**Exercise:**
The output should be all lines of the entries below in which the word "minibinder" occurs.

================================

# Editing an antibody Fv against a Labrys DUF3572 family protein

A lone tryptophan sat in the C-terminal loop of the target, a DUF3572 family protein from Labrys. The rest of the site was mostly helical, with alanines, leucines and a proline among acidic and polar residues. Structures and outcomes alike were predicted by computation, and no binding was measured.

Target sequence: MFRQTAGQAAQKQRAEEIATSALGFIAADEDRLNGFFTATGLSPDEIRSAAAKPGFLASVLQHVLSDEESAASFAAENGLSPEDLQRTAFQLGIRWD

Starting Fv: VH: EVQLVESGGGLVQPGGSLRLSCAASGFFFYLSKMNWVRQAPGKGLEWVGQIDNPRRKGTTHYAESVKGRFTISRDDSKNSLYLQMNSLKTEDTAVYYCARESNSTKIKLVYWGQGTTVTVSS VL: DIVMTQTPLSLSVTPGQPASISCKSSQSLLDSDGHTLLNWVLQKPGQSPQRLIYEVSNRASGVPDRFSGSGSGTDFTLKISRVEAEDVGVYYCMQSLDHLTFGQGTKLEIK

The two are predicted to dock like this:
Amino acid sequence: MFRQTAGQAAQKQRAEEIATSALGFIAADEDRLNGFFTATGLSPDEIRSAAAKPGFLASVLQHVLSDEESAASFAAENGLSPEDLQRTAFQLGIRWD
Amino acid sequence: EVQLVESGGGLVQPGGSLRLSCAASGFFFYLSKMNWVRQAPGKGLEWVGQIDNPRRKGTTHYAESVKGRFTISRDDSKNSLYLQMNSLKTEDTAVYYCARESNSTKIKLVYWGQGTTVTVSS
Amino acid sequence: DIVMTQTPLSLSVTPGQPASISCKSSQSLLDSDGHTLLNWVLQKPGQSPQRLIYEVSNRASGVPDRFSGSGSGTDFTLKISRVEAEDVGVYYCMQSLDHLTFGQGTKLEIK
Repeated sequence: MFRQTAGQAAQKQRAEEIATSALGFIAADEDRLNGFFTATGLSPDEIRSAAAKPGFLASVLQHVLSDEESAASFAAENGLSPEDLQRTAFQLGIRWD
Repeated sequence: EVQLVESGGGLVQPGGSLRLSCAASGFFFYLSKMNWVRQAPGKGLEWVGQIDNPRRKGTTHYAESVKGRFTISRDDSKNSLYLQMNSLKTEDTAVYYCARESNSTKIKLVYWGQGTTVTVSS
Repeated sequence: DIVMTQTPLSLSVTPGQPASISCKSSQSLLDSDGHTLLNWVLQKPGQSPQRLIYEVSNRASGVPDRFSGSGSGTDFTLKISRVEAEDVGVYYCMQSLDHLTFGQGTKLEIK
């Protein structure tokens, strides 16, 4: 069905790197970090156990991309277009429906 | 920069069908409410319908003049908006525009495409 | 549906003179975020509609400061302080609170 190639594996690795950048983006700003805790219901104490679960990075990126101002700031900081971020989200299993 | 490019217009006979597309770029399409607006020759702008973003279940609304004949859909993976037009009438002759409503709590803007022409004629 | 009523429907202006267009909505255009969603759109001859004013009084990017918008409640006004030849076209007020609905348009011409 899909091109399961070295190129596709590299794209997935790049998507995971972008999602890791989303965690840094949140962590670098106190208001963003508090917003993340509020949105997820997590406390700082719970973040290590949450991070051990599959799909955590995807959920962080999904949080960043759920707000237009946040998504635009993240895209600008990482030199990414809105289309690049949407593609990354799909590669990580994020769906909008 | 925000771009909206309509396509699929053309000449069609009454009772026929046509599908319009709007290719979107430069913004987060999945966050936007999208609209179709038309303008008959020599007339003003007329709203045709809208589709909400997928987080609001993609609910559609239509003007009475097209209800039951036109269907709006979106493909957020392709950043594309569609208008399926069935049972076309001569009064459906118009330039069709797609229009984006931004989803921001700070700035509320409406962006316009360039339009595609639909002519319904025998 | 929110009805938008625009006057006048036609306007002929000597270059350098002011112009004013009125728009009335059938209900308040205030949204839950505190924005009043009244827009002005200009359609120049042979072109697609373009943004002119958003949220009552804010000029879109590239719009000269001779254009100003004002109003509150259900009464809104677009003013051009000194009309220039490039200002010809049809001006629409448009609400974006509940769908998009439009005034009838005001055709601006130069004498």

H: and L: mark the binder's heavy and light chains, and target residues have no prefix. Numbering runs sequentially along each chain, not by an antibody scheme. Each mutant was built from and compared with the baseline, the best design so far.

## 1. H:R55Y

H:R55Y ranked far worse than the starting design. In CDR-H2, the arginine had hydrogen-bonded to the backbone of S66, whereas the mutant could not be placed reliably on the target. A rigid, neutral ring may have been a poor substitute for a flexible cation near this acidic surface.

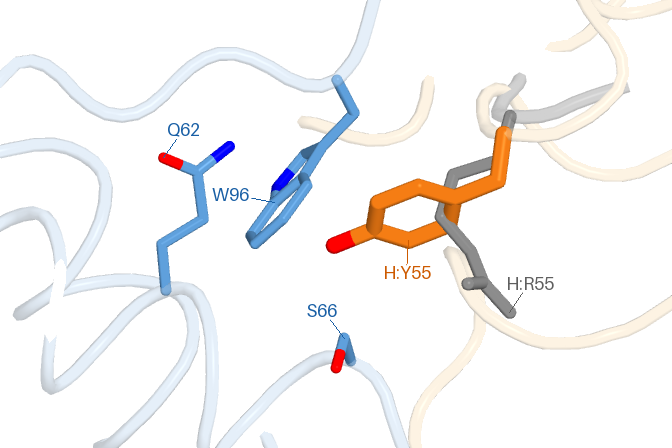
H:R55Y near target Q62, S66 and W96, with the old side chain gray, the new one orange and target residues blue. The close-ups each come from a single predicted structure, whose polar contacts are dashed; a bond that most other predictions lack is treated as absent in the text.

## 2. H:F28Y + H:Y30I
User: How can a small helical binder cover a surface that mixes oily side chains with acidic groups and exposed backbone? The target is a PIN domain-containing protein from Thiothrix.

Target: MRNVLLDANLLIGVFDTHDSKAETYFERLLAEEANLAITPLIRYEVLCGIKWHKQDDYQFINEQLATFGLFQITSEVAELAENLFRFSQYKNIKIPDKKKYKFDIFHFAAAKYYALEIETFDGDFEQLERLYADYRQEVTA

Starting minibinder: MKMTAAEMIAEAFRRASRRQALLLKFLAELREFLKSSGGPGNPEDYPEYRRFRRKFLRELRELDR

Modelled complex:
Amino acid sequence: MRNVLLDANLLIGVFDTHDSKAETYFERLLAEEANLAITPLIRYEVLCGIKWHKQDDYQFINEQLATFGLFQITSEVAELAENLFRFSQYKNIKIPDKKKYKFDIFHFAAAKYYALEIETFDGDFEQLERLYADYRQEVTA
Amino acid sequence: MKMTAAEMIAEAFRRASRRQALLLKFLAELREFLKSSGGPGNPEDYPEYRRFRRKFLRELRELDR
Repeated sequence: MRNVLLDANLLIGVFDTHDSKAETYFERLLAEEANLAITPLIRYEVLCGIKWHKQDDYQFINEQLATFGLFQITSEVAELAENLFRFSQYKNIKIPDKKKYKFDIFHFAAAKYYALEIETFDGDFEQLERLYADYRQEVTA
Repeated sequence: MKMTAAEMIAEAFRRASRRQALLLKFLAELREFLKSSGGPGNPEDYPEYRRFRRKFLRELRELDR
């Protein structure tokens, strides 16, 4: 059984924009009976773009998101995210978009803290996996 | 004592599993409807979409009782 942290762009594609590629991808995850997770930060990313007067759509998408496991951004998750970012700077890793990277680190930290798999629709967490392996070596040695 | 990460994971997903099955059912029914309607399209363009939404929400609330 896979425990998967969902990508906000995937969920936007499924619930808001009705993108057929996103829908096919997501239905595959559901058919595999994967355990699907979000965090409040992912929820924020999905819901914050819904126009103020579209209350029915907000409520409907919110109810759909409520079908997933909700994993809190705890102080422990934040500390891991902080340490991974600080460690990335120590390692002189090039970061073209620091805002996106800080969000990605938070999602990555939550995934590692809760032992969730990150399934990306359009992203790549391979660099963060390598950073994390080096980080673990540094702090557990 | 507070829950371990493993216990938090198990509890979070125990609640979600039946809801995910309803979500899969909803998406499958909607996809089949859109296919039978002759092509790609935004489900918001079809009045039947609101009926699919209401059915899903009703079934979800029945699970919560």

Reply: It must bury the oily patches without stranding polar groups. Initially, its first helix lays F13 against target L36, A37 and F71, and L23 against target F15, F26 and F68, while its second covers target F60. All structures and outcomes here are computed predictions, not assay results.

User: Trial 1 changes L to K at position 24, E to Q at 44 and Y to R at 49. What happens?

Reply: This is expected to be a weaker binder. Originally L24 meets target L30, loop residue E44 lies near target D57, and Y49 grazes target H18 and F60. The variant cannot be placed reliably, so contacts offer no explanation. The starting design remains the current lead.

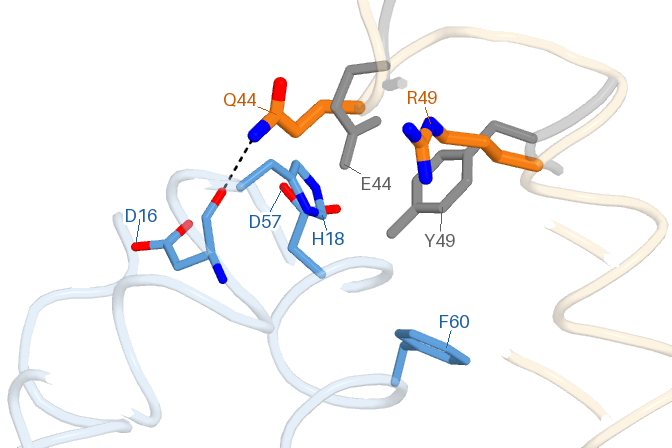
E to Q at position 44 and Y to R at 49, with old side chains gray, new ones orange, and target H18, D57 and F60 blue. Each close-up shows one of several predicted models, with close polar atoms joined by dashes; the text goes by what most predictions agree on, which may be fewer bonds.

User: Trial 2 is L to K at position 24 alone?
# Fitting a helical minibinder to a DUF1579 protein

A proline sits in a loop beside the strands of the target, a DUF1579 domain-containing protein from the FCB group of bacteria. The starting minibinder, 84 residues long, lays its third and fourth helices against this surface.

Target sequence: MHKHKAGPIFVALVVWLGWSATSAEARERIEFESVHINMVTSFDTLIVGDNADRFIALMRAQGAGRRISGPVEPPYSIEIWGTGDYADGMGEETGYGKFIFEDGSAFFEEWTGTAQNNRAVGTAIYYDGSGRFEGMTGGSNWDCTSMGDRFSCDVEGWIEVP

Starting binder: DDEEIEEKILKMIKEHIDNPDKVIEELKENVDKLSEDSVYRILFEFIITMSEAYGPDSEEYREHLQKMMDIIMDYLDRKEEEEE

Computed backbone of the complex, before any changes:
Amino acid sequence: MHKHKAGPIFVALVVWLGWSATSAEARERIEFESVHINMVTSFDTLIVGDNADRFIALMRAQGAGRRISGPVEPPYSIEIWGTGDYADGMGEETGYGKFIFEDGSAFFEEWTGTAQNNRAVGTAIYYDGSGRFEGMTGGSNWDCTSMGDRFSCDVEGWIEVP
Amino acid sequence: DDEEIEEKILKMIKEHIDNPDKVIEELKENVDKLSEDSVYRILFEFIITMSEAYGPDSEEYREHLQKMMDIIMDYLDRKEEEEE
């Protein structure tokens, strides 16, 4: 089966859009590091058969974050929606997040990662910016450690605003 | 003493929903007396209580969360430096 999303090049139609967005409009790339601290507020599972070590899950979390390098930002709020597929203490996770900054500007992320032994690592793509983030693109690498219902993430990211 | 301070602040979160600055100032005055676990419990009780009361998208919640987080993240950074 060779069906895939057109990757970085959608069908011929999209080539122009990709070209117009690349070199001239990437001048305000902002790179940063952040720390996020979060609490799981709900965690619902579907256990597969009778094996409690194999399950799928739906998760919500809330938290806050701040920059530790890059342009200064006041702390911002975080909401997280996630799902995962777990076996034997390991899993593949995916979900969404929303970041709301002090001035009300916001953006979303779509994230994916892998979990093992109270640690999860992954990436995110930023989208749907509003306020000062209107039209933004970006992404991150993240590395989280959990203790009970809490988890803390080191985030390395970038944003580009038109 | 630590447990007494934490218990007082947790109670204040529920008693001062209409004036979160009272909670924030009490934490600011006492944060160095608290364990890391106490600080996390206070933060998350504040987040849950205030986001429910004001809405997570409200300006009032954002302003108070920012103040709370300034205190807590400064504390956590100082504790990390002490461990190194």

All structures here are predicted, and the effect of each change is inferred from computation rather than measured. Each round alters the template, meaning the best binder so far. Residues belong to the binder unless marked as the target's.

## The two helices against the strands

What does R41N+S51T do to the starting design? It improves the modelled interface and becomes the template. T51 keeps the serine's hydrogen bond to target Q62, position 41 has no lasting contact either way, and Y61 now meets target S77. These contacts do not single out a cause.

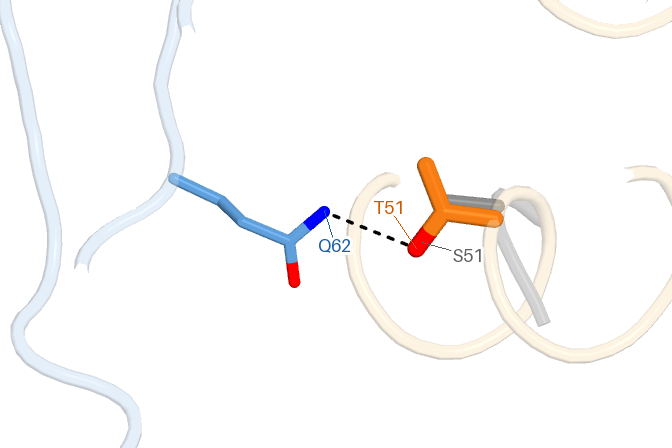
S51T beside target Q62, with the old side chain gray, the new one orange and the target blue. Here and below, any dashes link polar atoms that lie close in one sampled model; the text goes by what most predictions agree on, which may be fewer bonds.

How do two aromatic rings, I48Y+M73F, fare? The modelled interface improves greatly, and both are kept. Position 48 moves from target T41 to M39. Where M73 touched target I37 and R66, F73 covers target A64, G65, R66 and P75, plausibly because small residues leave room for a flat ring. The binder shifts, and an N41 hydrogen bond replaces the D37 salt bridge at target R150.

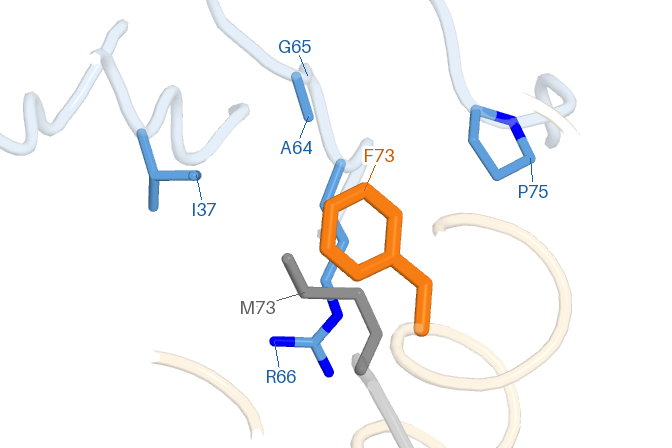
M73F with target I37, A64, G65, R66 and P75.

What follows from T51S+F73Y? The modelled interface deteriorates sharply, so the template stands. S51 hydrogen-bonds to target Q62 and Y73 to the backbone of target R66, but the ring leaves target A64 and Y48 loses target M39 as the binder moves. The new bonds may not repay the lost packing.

================================

**Worked solution:**
Starting minibinder: MKMTAAEMIAEAFRRASRRQALLLKFLAELREFLKSSGGPGNPEDYPEYRRFRRKFLRELRELDR
# Fitting a helical minibinder to a DUF1579 protein
A proline sits in a loop beside the strands of the target, a DUF1579 domain-containing protein from the FCB group of bacteria. The starting minibinder, 84 residues long, lays its third and fourth helices against this surface.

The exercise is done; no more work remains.